WORK TO COMPLETE: A verbatim transcript of the lines below, starting at the first and ending with the one that holds "The site on", is what should be produced.

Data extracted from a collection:
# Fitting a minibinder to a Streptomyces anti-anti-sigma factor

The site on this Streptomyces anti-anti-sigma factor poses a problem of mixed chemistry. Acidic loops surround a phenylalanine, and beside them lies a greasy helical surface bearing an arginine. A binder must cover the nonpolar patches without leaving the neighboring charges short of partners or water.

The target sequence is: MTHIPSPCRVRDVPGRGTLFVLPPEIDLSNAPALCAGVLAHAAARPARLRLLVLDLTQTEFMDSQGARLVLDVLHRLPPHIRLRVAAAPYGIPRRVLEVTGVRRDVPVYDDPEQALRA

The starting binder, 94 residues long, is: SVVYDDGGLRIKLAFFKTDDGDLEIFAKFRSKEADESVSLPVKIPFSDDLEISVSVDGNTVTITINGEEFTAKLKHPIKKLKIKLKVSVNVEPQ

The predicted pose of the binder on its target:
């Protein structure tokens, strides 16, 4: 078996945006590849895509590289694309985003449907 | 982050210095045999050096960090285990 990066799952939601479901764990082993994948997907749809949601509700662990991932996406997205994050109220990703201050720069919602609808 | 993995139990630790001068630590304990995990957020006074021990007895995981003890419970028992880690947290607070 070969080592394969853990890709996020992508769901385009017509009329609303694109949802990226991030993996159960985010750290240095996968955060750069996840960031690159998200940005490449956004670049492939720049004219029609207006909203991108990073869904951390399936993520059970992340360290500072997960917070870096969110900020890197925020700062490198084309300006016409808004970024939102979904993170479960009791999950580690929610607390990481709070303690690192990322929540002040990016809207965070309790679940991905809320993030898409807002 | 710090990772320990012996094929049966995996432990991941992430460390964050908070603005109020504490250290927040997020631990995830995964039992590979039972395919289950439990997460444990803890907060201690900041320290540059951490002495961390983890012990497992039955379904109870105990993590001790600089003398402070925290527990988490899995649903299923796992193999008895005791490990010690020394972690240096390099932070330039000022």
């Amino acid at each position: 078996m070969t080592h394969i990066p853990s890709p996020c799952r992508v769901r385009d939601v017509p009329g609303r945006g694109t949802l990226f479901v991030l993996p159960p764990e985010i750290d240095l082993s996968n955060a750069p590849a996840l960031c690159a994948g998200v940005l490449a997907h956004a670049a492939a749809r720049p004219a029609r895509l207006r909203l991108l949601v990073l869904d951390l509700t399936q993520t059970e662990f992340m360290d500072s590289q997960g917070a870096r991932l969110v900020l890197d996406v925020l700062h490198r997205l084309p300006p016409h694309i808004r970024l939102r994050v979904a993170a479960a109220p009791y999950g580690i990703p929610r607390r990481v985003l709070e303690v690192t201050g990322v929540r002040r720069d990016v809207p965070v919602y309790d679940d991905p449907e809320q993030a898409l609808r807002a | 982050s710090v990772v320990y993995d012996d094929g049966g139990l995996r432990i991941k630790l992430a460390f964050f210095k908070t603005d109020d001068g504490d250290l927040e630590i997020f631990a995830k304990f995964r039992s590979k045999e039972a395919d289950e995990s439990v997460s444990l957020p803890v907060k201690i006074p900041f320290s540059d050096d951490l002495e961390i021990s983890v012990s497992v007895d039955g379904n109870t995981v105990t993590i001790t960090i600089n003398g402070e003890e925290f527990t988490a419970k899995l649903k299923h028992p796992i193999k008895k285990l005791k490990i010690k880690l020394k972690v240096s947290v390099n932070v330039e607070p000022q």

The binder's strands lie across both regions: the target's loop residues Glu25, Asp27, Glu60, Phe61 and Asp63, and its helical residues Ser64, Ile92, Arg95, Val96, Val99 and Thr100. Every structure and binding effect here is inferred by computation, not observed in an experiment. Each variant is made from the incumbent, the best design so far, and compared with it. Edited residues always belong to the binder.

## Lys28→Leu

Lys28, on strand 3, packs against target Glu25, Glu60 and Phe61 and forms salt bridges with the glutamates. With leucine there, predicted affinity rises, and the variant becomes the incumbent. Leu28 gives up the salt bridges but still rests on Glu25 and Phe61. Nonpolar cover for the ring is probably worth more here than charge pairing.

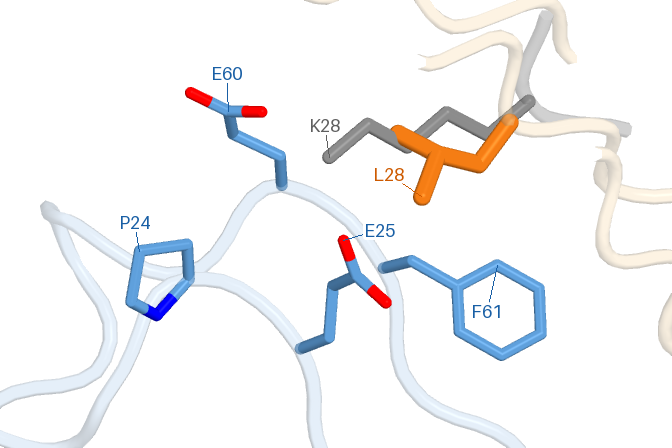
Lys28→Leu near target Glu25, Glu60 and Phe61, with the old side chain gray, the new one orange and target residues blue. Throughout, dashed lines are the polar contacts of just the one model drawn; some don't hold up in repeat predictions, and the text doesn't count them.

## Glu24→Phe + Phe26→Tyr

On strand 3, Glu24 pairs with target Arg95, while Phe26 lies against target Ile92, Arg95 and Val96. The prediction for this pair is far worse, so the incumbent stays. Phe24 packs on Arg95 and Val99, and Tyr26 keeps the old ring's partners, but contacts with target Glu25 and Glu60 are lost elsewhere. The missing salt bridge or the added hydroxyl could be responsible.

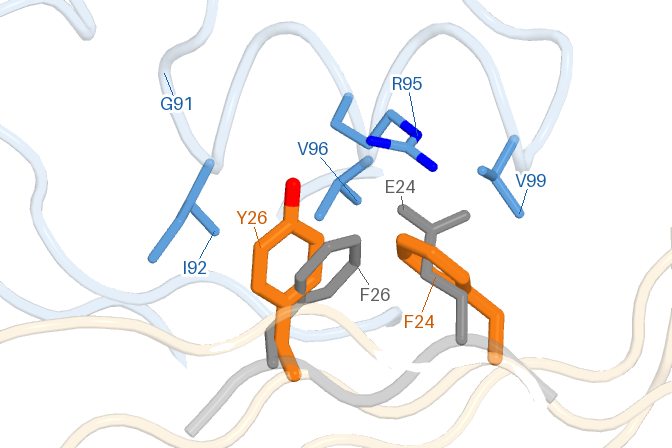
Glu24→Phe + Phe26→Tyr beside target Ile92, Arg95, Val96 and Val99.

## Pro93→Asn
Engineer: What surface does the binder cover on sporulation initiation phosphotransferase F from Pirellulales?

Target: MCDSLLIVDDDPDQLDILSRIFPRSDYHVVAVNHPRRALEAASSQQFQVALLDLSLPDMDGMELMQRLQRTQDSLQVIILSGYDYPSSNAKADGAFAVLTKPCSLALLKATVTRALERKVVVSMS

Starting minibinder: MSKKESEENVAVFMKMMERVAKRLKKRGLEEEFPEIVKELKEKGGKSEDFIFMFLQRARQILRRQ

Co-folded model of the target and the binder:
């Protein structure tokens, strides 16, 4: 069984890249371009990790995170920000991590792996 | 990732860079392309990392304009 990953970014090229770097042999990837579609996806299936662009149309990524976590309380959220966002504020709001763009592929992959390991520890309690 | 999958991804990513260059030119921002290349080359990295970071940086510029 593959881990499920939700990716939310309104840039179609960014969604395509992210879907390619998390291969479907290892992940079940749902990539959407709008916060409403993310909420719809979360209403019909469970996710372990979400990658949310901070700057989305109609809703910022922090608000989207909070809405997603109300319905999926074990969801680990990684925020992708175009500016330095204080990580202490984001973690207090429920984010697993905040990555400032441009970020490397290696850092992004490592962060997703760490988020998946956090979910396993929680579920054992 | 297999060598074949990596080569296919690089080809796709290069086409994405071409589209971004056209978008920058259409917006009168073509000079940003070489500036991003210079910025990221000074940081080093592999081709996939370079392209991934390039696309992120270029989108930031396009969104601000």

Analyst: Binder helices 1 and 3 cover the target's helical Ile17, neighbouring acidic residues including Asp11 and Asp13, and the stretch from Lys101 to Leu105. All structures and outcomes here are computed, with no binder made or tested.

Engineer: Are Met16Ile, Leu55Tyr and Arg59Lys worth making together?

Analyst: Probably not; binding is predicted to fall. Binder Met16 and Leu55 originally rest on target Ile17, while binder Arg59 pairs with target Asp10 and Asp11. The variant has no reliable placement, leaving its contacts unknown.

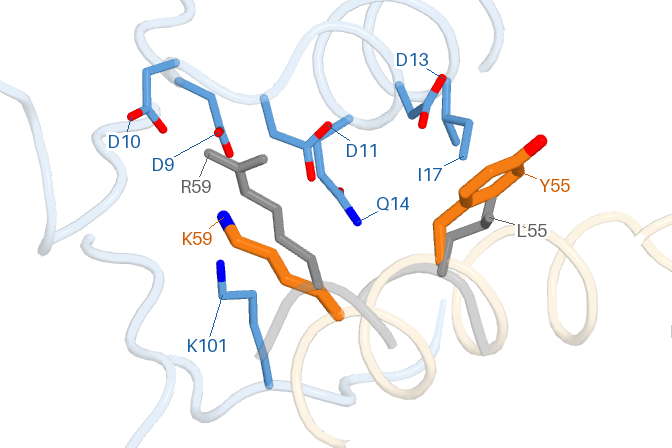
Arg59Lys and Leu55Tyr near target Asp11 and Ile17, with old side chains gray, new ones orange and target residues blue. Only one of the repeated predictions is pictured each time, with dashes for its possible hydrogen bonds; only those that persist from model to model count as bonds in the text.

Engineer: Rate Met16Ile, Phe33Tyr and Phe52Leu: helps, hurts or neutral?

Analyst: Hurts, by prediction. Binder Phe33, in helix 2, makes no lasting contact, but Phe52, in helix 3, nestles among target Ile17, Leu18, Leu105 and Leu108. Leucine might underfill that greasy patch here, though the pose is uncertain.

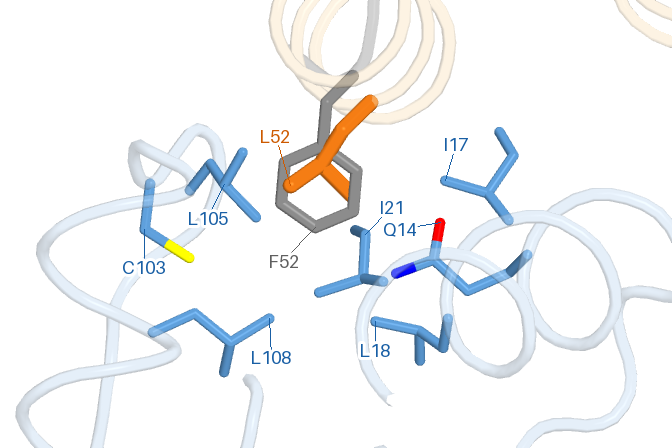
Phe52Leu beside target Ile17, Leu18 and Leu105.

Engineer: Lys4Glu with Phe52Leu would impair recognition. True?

SOLUTION:
# Fitting a minibinder to a Streptomyces anti-anti-sigma factor

The site on this Streptomyces anti-anti-sigma factor poses a problem of mixed chemistry. Acidic loops surround a phenylalanine, and beside them lies a greasy helical surface bearing an arginine. A binder must cover the nonpolar patches without leaving the neighboring charges short of partners or water.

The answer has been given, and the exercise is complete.